Kenya delays IMF-backed carbon tax over Gen-Z protests
The Kenyan government has delayed the implementation of a carbon tax backed by the International Monetary Fund (IMF) over protests by the youth against increased taxation.
One of the targets that the IMF had set for its seventh review of its multi-billion-shilling loan deal with Kenya was for the National Treasury to introduce, with the approval of Parliament, a carbon tax on fuel as part of climate change mitigation goals.
The IMF has revealed that the introduction of the tax was postponed by the President William Ruto administration due to strong public opposition from the public, particularly young Kenyans referred to as Generation Z (Gen-Z).

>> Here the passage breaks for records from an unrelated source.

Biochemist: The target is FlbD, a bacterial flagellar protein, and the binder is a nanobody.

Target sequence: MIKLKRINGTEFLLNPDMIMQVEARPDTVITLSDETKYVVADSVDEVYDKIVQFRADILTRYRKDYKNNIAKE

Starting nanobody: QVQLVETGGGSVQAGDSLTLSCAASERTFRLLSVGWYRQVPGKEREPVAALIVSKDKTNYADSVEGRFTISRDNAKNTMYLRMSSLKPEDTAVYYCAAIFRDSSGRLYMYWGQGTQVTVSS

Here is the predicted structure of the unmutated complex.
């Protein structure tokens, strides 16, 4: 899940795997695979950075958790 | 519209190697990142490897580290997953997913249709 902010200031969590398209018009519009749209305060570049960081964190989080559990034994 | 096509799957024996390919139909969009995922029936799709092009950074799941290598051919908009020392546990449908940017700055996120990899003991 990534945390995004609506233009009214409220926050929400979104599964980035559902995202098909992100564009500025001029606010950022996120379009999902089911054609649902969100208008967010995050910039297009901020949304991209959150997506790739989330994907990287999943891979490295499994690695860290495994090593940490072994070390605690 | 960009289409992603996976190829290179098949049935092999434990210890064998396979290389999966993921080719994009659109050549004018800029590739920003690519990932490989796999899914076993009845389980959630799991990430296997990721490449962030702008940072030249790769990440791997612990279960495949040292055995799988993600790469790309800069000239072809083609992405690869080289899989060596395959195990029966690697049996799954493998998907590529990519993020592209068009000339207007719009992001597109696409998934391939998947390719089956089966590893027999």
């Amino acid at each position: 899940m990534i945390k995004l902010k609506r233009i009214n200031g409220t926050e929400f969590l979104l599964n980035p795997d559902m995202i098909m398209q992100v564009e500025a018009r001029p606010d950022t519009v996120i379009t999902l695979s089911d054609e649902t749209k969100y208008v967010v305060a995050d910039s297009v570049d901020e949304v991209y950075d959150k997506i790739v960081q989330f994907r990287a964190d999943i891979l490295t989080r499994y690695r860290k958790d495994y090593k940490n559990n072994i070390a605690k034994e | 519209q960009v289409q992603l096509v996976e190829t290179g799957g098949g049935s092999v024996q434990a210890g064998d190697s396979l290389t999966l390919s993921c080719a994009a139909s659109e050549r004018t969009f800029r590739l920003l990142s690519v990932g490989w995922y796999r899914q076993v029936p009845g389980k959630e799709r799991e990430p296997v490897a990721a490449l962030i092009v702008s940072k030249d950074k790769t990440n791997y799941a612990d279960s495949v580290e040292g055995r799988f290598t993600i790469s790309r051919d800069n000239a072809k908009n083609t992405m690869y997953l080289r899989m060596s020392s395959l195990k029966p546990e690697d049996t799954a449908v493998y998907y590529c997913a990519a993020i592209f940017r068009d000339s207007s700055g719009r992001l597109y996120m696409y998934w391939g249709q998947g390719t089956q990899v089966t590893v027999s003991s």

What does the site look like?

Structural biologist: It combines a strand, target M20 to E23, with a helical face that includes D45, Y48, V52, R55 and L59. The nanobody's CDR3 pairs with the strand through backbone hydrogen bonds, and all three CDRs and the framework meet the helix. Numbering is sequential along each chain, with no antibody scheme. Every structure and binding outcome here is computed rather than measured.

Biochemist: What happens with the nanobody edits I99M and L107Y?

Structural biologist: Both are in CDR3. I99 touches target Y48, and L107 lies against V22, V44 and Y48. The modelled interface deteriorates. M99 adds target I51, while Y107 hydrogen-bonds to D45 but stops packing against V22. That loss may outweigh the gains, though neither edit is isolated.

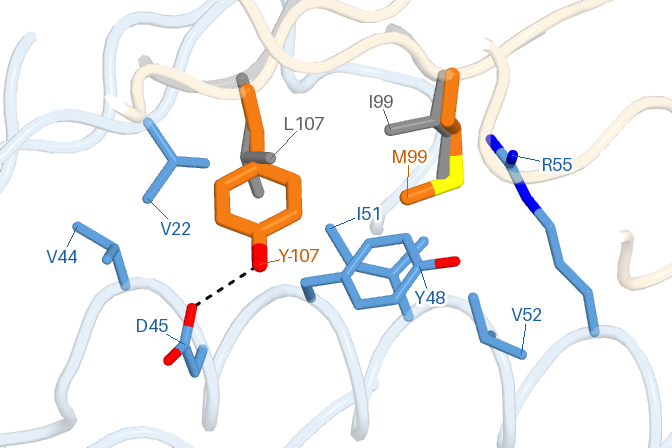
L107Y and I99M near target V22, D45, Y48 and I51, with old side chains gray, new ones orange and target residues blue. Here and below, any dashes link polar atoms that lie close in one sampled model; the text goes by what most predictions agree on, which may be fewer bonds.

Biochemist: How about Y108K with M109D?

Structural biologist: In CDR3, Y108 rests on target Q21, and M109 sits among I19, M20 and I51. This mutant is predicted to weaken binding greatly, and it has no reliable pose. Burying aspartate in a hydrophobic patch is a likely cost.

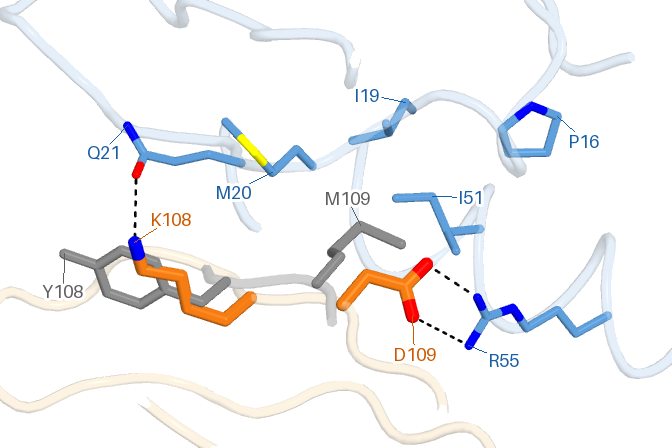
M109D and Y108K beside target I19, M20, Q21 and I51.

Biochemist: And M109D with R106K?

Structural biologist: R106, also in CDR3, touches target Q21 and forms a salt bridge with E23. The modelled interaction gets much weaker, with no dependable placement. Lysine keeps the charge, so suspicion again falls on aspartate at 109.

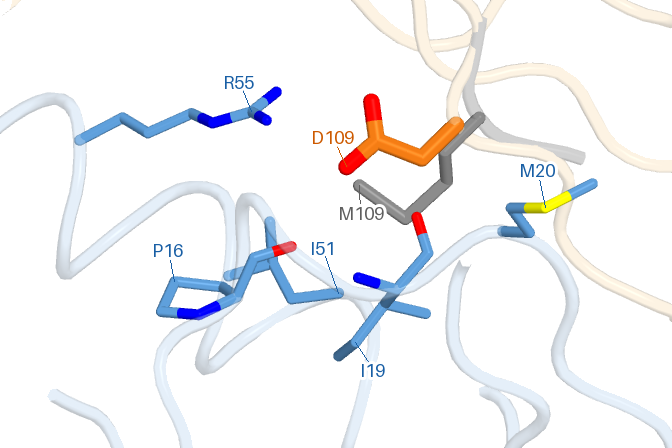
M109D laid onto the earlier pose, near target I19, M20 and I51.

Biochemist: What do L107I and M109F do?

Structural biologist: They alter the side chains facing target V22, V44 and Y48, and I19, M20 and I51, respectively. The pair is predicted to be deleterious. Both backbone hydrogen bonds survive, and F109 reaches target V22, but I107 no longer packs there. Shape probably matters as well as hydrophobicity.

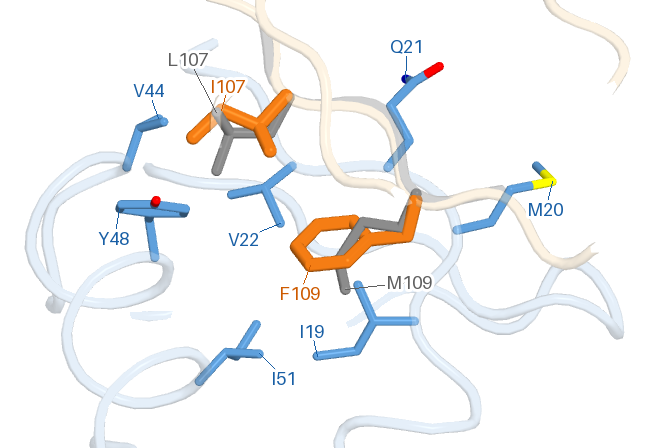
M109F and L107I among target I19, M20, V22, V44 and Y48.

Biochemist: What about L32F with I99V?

The youth-led protests shook the country in June and July, forcing President Ruto to withdraw the highly unpopular Finance Bill, 2024 which had proposed far-reaching tax measures seeking to collected an additional Ksh344.3 billion in tax revenue.
According to the IMF, the Kenyan government has said that it is exploring the feasibility of introducing the tax amid public resistance against additional taxes and that the process needs critical engagement with stakeholders.
The carbon mitigations measures are some of the conditions that Kenya agreed to in order to receive additional funding from the IMF through its Resilience and Sustainability Fund (RSF).
The RSF arrangement, which was approved by the IMF in July 2023, aims to reinforce Kenya’s strong efforts to address climate-related challenges and catalyze further private climate finance.
For the RSF arrangement, the IMF has committed to loan Kenya $541.3 million (Ksh69.8 billion), out of which it has so far disbursed $180.4 million (Ksh23.2 billion).
The introduction of a carbon tax on fuel will be met by further public anger, and would come at a time when fuel is already one of the most heavily taxed products in the country.
There are currently nine taxes that are charged on fuel, making the product the costliest in the region.
Over the last one year alone, the government has doubled Value Added Tax (VAT) on fuel to 16% from 8%, tripled the petroleum regulatory levy to Ksh0.75 per liter from Ksh0.25 and increased the Road Maintenance Levy to Ksh25 per liter from Ksh18.